PROBLEM REQUIREMENTS: The lines wanted are those in the data below that include "binder".

EXTRACTED RECORDS:
○ ○ ○ ○ ○
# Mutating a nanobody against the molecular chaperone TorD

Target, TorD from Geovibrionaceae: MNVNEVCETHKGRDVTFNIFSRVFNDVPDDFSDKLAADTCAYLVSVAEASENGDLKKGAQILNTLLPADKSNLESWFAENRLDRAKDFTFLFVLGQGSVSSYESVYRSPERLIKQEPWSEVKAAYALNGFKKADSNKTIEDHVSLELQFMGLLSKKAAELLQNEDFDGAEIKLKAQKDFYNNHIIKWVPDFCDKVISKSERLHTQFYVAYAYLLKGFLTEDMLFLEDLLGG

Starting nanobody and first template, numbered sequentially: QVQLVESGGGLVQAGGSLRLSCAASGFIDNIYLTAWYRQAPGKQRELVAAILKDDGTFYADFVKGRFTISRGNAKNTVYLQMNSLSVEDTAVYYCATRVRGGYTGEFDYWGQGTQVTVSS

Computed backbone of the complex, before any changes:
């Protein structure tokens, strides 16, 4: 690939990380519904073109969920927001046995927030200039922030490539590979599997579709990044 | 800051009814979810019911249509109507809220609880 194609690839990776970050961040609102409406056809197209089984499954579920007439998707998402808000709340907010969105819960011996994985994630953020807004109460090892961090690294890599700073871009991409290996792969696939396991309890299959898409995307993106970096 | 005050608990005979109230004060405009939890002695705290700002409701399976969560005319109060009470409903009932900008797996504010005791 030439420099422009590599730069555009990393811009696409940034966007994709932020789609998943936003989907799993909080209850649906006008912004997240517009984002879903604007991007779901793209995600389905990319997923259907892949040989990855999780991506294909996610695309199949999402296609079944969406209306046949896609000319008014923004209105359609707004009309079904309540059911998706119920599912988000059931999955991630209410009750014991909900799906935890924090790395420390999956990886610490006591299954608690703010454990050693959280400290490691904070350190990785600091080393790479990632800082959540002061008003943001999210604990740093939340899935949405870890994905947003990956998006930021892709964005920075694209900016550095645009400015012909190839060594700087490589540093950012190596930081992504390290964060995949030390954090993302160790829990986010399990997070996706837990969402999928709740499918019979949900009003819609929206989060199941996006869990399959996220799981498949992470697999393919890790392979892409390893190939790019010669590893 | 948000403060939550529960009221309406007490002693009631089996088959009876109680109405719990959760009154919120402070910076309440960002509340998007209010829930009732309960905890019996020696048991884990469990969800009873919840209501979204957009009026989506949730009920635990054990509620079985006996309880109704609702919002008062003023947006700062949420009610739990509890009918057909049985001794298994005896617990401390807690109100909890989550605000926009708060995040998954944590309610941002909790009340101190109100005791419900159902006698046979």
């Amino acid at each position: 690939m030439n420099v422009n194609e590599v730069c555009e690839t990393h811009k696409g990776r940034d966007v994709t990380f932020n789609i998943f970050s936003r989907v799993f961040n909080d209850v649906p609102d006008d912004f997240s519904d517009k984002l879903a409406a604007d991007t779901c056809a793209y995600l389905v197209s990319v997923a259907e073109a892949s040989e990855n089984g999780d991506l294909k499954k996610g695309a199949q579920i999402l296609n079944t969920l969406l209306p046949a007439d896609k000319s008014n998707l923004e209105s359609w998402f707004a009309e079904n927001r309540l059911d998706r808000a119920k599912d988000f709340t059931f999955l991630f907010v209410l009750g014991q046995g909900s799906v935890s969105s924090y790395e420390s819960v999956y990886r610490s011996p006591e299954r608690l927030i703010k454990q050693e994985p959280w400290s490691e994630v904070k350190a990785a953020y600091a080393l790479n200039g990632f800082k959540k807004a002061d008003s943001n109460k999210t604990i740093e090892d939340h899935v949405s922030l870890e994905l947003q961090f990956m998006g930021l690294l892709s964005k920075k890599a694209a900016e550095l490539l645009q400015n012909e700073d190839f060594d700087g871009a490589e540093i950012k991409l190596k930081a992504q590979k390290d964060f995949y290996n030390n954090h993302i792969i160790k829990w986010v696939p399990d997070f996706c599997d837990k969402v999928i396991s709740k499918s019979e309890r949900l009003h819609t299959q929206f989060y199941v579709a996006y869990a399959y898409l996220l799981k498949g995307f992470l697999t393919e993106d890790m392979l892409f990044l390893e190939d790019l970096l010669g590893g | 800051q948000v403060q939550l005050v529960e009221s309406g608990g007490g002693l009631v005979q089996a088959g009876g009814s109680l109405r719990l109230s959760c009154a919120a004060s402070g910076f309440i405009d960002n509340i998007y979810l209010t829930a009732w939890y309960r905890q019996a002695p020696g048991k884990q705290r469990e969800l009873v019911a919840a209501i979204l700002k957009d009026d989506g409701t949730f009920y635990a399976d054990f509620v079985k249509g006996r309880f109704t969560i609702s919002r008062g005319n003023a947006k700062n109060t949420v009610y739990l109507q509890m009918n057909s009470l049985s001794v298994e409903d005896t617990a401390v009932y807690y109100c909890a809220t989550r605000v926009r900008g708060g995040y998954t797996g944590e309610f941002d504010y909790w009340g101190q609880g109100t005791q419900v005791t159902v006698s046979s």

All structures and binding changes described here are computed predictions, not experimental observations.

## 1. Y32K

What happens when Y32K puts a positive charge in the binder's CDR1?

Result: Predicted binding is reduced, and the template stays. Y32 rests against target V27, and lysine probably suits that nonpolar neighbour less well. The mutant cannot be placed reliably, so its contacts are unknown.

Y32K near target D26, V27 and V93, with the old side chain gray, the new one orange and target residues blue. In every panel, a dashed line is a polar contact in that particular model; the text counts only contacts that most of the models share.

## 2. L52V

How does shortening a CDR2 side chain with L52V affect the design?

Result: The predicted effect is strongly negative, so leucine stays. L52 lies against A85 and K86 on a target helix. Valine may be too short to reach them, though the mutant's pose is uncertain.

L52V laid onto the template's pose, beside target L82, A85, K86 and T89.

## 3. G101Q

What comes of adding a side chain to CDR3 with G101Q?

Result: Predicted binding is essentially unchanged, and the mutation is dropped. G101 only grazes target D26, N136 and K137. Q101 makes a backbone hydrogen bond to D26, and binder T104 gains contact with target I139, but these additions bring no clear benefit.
○ ○ ○ ○ ○
EXERCISE OUTPUT:
What happens when Y32K puts a positive charge in the binder's CDR1?
Result: Predicted binding is essentially unchanged, and the mutation is dropped. G101 only grazes target D26, N136 and K137. Q101 makes a backbone hydrogen bond to D26, and binder T104 gains contact with target I139, but these additions bring no clear benefit.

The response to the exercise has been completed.